§ **TASK PROMPT**:
The span to repeat in the listing below runs from the line containing "What about HC" to the line containing "HC I56F with", inclusive. Repeat it exactly, and only it.

= Beginning of Section =

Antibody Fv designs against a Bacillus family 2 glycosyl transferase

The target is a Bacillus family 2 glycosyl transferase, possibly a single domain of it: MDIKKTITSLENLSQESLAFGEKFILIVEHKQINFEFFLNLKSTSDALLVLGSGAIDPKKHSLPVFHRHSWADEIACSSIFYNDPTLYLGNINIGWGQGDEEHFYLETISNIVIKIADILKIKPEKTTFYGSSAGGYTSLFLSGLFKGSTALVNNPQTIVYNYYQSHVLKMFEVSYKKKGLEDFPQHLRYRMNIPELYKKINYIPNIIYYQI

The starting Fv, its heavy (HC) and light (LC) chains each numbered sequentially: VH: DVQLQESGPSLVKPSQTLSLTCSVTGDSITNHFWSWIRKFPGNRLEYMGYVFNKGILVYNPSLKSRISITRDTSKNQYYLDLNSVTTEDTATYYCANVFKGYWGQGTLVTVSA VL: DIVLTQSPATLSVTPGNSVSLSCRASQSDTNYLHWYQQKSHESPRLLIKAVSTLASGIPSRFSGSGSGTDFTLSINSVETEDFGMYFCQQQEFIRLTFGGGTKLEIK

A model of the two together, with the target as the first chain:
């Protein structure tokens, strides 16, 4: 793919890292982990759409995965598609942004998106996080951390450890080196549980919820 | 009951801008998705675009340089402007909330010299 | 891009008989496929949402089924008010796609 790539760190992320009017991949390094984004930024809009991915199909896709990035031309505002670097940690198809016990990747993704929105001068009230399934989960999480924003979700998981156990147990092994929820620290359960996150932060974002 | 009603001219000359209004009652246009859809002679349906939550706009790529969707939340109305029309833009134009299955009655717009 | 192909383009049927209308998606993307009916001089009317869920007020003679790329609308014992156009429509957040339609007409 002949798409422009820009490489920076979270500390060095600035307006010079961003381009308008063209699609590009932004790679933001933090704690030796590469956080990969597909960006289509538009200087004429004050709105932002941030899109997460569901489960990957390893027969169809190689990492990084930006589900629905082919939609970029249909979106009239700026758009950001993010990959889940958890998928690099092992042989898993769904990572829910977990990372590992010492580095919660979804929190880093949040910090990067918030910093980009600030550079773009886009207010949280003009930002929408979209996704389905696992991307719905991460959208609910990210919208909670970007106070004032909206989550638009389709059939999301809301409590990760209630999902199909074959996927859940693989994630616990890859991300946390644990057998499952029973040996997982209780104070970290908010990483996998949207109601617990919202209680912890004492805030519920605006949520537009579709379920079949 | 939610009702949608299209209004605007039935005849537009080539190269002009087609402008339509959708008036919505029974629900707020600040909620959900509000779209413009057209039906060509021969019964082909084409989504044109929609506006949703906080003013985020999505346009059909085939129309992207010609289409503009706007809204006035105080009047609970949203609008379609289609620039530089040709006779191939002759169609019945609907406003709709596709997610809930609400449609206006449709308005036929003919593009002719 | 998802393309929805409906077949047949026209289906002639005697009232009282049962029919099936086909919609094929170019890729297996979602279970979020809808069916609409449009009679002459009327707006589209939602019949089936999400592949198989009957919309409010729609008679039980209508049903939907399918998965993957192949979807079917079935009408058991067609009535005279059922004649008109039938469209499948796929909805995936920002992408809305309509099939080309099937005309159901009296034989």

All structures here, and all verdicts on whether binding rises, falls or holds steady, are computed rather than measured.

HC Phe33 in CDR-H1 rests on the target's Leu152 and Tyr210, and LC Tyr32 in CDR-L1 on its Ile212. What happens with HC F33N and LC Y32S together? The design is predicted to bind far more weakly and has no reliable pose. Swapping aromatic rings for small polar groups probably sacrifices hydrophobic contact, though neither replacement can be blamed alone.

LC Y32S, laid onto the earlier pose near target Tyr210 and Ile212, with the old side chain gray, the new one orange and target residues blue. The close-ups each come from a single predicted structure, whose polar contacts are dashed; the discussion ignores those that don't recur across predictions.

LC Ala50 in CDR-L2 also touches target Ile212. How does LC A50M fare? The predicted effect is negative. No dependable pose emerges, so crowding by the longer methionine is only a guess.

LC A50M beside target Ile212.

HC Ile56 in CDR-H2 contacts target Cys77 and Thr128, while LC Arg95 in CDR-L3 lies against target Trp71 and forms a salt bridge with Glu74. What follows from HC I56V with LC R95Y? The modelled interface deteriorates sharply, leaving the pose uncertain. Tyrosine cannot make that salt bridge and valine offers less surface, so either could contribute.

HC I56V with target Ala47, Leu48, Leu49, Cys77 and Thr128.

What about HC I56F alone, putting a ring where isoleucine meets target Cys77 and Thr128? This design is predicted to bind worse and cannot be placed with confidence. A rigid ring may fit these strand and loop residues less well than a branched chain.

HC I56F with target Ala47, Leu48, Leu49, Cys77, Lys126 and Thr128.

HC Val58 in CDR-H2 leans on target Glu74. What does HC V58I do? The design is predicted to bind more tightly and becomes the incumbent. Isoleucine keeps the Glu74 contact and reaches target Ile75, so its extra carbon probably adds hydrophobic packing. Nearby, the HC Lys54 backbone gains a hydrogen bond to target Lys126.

= End of Section =

§ **ANSWER SPACE**:
What about HC I56F alone, putting a ring where isoleucine meets target Cys77 and Thr128? This design is predicted to bind worse and cannot be placed with confidence. A rigid ring may fit these strand and loop residues less well than a branched chain.

HC I56F with target Ala47, Leu48, Leu49, Cys77, Lys126 and Thr128.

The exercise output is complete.